Records excerpted from a collection:
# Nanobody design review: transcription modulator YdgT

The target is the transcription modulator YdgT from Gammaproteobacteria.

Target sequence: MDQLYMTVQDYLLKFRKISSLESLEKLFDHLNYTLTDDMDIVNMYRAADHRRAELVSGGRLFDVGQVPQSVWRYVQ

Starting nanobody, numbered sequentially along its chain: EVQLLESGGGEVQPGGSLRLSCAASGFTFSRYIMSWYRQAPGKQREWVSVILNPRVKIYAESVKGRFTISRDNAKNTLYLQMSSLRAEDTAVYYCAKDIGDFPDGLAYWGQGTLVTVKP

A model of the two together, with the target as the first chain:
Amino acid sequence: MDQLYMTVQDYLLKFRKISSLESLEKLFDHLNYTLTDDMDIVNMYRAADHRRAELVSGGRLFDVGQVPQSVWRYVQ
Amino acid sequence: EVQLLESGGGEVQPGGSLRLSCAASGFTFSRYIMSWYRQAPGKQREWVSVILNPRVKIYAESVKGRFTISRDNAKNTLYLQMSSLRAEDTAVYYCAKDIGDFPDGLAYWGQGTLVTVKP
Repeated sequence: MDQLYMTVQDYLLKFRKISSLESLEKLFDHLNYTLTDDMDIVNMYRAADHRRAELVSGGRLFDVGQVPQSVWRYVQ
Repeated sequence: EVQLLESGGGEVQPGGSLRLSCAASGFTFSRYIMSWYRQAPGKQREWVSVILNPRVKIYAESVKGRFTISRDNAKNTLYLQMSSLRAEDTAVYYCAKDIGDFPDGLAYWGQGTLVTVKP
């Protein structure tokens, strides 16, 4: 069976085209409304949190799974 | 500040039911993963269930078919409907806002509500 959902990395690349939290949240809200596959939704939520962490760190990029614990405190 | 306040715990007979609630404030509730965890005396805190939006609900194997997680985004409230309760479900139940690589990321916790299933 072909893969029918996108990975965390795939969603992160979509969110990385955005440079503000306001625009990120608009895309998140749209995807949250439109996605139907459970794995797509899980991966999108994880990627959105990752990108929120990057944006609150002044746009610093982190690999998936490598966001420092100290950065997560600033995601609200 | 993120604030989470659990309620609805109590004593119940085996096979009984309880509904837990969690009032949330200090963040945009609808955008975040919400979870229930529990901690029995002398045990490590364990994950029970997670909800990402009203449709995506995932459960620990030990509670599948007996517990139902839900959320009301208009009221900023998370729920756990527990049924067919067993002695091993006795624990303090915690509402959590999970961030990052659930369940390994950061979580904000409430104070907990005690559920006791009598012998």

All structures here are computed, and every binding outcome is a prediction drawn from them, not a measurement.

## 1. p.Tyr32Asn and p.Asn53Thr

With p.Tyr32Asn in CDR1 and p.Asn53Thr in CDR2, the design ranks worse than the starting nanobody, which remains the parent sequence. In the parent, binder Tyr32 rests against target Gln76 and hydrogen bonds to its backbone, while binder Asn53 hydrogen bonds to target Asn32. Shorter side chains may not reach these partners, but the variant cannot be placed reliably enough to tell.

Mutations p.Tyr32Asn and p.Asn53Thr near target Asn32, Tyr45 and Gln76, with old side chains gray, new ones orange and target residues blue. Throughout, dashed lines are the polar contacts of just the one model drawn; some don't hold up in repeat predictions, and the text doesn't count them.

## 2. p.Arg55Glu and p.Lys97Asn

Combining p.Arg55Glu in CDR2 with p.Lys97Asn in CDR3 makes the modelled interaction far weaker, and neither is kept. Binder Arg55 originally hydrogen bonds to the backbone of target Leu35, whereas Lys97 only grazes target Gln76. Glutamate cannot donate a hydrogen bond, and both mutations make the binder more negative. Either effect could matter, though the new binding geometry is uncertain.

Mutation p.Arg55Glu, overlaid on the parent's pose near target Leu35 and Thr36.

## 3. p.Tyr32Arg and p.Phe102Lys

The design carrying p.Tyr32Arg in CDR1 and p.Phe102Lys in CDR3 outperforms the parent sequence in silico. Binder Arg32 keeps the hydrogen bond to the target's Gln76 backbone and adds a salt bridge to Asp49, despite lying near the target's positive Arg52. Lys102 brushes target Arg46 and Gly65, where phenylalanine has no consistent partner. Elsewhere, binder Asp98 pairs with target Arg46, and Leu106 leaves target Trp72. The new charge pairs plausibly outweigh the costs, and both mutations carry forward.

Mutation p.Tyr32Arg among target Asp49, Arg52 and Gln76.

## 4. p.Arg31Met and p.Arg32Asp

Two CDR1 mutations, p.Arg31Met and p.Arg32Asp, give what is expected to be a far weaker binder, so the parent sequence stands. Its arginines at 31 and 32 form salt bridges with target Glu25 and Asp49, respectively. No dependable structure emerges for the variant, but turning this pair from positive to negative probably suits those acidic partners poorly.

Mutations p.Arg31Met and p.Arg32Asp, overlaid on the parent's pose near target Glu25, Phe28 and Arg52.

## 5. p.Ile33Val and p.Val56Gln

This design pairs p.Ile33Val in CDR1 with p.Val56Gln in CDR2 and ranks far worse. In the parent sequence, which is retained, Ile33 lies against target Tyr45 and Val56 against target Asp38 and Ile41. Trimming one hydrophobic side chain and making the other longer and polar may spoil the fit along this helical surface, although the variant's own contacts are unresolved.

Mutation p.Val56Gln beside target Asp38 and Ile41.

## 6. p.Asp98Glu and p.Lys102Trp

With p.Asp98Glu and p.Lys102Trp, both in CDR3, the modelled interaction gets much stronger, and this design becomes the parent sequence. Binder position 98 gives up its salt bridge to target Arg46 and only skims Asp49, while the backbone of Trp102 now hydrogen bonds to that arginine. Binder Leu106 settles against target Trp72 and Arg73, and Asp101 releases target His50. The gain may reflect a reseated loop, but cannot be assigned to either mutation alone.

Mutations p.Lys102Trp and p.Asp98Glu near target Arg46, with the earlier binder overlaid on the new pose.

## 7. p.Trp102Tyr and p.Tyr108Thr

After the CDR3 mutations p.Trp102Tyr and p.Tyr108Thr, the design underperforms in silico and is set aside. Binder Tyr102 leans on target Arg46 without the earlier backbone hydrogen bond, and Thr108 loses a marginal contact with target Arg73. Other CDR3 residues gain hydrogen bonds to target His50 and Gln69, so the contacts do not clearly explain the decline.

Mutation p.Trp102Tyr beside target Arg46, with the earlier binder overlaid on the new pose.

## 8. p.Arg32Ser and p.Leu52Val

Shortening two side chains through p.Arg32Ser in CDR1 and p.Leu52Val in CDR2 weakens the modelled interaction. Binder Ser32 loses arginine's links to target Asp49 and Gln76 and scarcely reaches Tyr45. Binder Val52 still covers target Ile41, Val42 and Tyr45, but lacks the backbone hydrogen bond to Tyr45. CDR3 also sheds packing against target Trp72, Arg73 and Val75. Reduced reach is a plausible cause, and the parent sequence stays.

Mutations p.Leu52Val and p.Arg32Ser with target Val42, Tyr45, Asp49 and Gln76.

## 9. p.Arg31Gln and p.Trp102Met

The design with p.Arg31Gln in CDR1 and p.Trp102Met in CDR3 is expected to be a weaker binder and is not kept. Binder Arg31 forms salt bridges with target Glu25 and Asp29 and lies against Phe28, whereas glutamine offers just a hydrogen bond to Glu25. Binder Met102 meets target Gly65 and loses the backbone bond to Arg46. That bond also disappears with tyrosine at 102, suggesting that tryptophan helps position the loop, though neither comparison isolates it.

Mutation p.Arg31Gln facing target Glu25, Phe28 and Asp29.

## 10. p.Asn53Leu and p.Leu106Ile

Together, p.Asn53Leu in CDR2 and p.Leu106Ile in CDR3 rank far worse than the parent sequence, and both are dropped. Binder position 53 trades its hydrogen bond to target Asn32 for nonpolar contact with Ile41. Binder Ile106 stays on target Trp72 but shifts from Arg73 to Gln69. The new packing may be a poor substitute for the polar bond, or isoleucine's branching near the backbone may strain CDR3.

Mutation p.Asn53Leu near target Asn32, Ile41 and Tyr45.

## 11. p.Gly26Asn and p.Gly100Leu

==

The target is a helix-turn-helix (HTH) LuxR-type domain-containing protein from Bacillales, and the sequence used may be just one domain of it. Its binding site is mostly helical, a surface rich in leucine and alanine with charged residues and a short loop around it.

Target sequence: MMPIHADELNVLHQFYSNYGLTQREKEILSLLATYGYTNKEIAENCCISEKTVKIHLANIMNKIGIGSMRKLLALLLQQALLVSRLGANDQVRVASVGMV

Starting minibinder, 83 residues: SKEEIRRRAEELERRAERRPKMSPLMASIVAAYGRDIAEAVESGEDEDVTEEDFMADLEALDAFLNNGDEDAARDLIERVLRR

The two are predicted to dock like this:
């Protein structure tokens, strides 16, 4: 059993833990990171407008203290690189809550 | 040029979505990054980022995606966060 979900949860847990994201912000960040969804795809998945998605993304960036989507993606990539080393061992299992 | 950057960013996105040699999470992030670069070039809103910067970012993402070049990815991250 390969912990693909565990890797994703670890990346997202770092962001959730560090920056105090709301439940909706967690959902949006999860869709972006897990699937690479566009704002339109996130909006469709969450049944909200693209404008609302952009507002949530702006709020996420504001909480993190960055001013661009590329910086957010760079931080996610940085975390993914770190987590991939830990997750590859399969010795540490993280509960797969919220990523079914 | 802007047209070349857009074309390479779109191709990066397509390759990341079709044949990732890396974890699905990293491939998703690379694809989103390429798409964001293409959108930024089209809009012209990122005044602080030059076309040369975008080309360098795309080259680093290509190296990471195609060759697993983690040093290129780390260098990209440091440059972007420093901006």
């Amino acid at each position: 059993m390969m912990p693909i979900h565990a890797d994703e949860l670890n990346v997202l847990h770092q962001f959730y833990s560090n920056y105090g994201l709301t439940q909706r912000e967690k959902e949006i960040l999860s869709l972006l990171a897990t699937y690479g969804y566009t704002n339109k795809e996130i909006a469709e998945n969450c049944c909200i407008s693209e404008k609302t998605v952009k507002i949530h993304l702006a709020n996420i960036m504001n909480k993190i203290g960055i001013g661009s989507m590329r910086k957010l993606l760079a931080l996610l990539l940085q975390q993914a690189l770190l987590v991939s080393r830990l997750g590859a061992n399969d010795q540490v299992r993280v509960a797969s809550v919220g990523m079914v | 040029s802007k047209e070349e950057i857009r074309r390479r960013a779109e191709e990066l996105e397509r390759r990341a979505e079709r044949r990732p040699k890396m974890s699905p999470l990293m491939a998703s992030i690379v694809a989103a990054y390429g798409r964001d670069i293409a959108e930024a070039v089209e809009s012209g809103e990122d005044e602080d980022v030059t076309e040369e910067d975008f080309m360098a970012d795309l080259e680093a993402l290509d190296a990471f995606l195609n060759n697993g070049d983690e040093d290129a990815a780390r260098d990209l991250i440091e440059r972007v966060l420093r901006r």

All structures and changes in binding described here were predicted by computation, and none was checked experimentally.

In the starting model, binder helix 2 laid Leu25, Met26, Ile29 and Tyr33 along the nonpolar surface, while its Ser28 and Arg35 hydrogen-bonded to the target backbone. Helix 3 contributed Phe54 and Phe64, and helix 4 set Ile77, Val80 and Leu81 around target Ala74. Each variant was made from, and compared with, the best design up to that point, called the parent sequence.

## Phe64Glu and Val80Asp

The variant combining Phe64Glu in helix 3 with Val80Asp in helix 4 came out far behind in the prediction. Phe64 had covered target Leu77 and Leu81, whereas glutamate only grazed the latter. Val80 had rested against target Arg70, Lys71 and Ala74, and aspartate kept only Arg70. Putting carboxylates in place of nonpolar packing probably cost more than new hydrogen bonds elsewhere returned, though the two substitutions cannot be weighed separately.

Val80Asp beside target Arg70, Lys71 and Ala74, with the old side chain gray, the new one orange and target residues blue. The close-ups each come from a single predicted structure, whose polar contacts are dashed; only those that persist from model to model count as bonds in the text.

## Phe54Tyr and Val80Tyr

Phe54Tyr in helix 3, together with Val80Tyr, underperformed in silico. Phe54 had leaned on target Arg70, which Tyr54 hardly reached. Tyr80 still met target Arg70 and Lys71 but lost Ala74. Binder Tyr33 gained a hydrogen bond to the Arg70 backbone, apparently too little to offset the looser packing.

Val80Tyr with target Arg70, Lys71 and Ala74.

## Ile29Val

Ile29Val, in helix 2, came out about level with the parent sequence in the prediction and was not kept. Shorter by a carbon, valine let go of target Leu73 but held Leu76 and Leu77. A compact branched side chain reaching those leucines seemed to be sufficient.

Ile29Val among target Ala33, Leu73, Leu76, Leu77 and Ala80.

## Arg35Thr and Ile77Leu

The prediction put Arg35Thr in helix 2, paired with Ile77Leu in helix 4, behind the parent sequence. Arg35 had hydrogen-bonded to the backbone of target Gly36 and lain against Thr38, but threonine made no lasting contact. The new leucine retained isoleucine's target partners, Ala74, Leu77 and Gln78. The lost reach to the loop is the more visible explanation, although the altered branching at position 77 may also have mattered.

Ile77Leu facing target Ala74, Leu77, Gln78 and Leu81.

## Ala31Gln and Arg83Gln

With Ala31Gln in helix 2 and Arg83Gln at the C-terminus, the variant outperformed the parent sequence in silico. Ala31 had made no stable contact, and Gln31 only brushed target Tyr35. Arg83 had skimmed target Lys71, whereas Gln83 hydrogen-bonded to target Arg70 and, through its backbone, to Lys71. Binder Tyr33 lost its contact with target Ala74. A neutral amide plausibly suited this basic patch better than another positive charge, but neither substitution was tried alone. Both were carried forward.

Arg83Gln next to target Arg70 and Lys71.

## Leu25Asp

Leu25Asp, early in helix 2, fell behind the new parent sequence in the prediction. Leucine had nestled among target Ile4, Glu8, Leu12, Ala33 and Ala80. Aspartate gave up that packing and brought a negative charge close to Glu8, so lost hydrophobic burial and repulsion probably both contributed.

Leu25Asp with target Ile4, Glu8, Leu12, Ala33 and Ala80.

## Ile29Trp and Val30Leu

REQUIREMENT
Whenever the word "Shorter" shows up in a line of the entries above, copy that line.

ANSWER FOR THIS EXERCISE
With p.Tyr32Asn in CDR1 and p.Asn53Thr in CDR2, the design ranks worse than the starting nanobody, which remains the parent sequence. In the parent, binder Tyr32 rests against target Gln76 and hydrogen bonds to its backbone, while binder Asn53 hydrogen bonds to target Asn32. Shorter side chains may not reach these partners, but the variant cannot be placed reliably enough to tell.
Ile29Val, in helix 2, came out about level with the parent sequence in the prediction and was not kept. Shorter by a carbon, valine let go of target Leu73 but held Leu76 and Leu77. A compact branched side chain reaching those leucines seemed to be sufficient.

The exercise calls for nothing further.